Converting data from a single source, such as a specific LIMS system is not a difficult task. The challenge DSIMS addresses, and the value it provides, is the ability to merge many disparate data sources into a single SEND dataset that is completely consistent with the study report.
In addition to solving issues around data merging, DSIMS also includes the ToxVision module for visualization and analysis. With DSIMS, you will build a valuable long-term data repository for all of your studies to support reporting, historical reference ranges, analytics and cross-study signal detection.
DSIMS consists of three modules to manage your SEND process:
- The Nonclinical Study Data Specification module (NSDS) specifies the SEND or LIMS data that must be provided for merging and packaging into a single SEND study. NSDS includes the capability of specifying the SEND related Trial Design, applicable domains and the format for subject names.

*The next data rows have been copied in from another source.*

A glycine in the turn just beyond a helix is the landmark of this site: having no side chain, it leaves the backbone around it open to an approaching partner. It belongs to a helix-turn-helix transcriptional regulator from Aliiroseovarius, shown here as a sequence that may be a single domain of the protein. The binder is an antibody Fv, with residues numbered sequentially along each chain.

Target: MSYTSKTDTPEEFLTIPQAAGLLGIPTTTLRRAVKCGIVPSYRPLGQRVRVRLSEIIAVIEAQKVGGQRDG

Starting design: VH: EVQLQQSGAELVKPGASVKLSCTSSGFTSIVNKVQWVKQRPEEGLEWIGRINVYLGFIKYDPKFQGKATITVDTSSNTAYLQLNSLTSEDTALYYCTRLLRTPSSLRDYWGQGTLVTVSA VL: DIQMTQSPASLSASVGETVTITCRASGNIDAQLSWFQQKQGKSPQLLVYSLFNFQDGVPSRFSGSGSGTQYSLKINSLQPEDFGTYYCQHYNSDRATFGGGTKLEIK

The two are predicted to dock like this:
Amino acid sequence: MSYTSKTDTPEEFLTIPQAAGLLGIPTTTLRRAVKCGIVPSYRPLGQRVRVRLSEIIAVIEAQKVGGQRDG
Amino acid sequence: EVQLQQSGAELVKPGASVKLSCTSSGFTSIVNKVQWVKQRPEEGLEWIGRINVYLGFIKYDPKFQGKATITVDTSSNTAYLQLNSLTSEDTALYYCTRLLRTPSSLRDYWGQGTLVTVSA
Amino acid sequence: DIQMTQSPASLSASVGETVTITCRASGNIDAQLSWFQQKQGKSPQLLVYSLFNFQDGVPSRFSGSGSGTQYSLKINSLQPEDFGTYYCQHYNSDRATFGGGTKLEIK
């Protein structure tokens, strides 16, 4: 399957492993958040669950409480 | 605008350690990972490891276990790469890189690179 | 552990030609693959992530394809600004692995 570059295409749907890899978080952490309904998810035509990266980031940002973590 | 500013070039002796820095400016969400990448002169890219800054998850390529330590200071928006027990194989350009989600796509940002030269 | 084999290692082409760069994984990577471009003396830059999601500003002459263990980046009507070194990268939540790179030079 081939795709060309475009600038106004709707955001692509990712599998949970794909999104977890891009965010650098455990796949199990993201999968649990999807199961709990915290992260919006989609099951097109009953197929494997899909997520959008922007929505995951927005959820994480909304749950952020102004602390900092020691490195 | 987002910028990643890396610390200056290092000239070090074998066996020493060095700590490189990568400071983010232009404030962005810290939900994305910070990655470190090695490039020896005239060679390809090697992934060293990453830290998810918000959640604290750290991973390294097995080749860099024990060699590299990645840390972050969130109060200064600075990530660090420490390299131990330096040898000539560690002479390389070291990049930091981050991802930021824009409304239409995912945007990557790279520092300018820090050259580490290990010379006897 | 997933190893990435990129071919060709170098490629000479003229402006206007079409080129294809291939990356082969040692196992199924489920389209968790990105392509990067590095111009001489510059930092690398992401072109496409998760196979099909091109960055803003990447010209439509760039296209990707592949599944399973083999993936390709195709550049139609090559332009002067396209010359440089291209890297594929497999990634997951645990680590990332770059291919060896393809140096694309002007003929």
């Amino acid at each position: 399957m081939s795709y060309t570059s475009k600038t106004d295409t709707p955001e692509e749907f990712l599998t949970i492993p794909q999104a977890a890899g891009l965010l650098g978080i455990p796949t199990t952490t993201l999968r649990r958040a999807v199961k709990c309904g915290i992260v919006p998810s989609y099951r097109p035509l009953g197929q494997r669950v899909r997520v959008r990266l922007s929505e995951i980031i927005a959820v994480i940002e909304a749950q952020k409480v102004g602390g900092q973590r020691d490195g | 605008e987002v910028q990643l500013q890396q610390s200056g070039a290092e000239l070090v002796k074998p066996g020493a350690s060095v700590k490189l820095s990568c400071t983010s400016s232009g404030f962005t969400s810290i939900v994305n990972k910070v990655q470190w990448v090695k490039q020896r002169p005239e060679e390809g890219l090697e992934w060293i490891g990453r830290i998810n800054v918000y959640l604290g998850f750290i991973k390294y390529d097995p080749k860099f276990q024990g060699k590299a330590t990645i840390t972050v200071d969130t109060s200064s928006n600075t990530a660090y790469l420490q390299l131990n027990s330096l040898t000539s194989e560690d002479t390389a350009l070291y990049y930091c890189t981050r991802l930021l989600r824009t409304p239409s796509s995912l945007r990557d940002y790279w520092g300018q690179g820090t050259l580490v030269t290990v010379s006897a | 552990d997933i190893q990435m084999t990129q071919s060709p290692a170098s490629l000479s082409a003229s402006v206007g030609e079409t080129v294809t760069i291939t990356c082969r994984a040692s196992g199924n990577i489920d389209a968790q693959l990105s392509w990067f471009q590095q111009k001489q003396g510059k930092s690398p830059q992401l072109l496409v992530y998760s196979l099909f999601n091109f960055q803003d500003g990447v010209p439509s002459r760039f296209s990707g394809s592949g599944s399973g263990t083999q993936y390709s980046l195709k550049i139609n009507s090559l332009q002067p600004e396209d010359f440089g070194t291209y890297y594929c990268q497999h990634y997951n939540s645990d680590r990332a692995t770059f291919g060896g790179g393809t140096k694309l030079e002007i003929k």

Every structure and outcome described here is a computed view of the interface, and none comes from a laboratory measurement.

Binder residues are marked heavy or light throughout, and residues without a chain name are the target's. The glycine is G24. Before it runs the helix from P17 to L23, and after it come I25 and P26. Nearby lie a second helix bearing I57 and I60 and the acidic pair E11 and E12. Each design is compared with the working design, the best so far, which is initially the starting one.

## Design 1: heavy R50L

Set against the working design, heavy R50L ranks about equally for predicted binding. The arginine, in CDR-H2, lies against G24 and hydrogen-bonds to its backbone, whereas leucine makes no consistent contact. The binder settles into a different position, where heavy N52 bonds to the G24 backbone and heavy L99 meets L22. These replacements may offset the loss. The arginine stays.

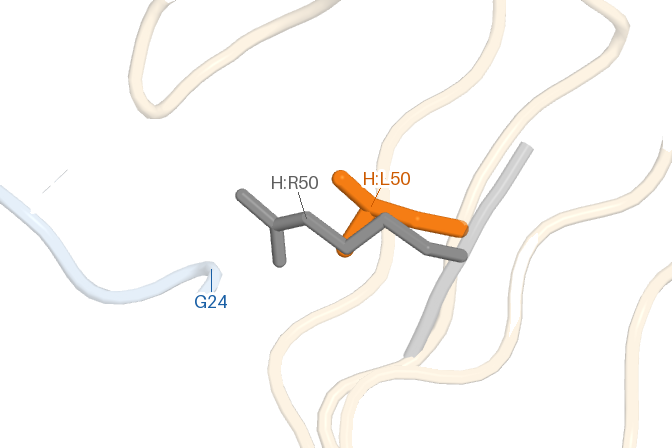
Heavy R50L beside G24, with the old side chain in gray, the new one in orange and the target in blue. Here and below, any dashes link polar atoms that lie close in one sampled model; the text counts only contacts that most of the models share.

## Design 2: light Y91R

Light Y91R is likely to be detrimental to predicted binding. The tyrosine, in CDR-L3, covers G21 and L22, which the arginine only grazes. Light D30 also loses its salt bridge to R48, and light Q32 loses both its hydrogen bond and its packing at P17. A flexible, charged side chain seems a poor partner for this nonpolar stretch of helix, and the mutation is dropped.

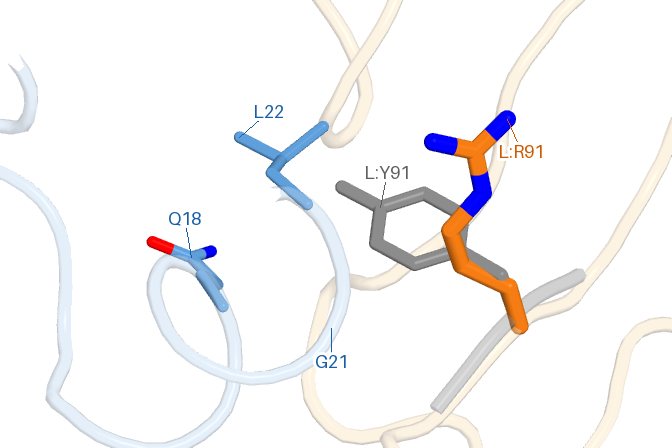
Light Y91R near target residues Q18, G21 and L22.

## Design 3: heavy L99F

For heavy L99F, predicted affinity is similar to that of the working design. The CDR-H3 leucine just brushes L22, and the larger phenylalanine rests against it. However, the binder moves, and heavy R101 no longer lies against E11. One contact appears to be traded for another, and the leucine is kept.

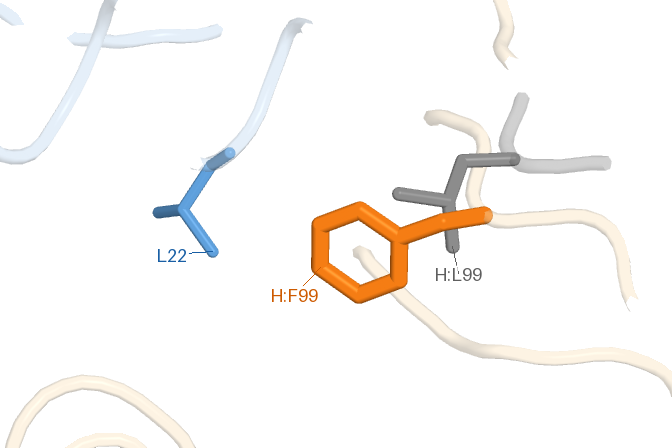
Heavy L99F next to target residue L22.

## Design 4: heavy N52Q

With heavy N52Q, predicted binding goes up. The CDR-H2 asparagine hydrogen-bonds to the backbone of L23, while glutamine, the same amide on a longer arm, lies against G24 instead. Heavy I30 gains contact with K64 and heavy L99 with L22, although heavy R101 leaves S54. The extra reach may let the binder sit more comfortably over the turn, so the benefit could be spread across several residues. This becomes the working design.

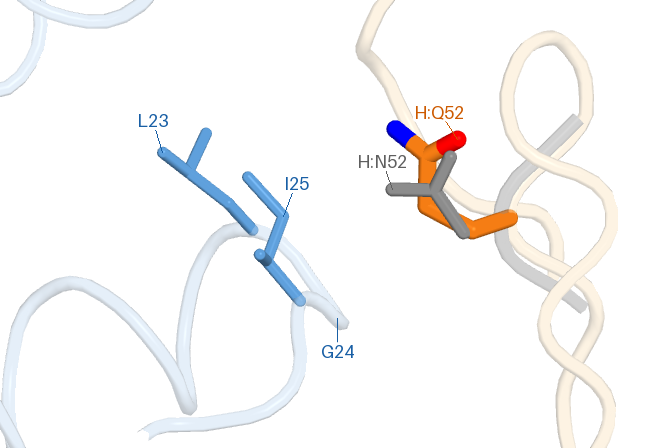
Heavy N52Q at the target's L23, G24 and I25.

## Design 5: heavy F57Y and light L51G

- The Study Workflow Process module (SWP) automates the merging of SEND and non-SEND data sources into a complete SEND data package with the Study Data Reviewer’s Guide and define files required by the FDA. It provides controls for versioning SEND controlled terminologies, data models, define.xml and FDA validator rules. Study data and audit trails are stored in the data repository.
- ToxVision reduces the costs of conducting data quality checks. It provides scientists with analysis tools, group summary and tabular/immersive graphical views designed with FDA reviewer inputs.